=== PROBLEM ===
Your answer should consist of every line in the records that holds "shown".

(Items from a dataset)
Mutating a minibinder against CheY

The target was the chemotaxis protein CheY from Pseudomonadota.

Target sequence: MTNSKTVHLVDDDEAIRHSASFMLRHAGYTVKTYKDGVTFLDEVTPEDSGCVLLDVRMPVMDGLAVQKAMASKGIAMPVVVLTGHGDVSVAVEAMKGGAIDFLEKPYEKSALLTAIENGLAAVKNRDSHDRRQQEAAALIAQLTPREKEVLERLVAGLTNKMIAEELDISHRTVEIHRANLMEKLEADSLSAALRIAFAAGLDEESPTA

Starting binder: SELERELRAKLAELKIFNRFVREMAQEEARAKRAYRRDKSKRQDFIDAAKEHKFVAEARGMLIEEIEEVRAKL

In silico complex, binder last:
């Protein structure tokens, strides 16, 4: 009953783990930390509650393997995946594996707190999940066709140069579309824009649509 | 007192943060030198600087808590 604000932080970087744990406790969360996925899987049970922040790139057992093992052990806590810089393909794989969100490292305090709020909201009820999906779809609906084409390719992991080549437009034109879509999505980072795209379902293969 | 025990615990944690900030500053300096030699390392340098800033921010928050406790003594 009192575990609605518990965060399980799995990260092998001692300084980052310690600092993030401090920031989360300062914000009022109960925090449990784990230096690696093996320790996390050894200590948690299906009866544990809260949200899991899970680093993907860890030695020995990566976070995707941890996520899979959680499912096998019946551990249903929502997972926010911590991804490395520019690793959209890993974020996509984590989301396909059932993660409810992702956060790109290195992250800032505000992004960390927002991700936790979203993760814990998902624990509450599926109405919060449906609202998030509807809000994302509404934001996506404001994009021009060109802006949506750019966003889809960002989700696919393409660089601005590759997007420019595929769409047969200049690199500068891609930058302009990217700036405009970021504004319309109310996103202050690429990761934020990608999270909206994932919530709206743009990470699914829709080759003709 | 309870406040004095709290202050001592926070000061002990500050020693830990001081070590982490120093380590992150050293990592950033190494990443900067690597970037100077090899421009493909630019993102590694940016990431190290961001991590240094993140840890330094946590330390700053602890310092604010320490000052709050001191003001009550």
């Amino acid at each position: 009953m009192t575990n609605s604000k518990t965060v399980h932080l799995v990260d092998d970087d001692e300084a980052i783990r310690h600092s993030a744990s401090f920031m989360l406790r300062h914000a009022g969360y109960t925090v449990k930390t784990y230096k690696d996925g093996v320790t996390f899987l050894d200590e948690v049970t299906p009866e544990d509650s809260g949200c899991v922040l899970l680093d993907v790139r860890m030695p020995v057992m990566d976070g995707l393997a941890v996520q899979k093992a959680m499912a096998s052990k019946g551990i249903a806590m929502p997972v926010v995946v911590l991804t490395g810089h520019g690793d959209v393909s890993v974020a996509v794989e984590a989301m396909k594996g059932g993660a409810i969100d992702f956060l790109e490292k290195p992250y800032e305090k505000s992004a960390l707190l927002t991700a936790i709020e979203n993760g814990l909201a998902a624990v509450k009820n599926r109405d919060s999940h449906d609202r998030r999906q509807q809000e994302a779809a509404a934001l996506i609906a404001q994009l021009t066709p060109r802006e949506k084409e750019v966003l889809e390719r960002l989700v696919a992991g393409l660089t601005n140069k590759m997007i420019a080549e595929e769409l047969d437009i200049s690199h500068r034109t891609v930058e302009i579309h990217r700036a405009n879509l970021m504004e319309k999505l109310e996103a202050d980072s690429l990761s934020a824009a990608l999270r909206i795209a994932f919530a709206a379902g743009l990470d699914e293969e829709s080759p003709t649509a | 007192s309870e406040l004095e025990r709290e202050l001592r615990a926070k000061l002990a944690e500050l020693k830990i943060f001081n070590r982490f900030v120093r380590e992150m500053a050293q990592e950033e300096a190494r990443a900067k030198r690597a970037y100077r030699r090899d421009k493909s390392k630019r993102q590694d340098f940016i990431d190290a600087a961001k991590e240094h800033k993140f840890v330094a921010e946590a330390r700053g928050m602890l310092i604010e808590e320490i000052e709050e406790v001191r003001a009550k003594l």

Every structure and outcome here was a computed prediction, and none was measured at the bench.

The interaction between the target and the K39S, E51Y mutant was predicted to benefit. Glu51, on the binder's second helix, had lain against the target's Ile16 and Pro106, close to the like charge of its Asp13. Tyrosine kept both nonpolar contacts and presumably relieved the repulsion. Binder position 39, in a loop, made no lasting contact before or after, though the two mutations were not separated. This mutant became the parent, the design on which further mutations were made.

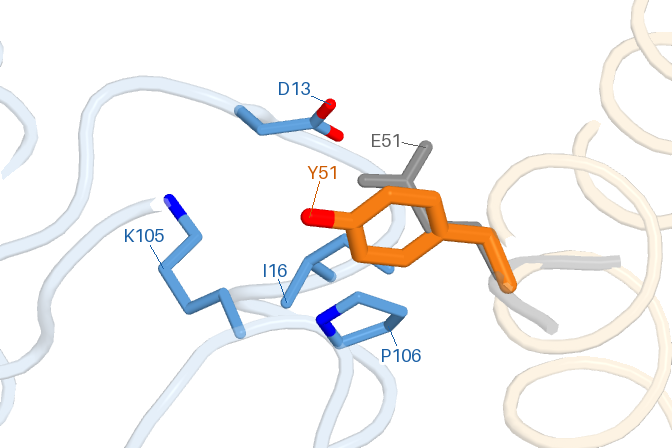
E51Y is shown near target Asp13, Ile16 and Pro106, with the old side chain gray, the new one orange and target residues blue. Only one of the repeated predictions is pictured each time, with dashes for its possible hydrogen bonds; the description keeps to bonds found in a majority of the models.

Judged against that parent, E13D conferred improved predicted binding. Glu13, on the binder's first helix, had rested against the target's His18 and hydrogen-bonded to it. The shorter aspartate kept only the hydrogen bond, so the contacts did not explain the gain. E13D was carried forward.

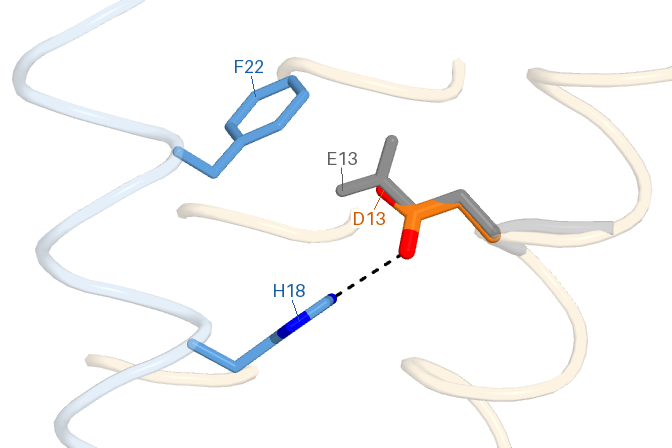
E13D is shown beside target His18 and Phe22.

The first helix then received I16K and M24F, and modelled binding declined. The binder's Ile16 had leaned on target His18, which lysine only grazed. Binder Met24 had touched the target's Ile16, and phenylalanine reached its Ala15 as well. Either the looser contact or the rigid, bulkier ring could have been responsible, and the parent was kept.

=== YOUR RESPONSE ===
E51Y is shown near target Asp13, Ile16 and Pro106, with the old side chain gray, the new one orange and target residues blue. Only one of the repeated predictions is pictured each time, with dashes for its possible hydrogen bonds; the description keeps to bonds found in a majority of the models.
E13D is shown beside target His18 and Phe22.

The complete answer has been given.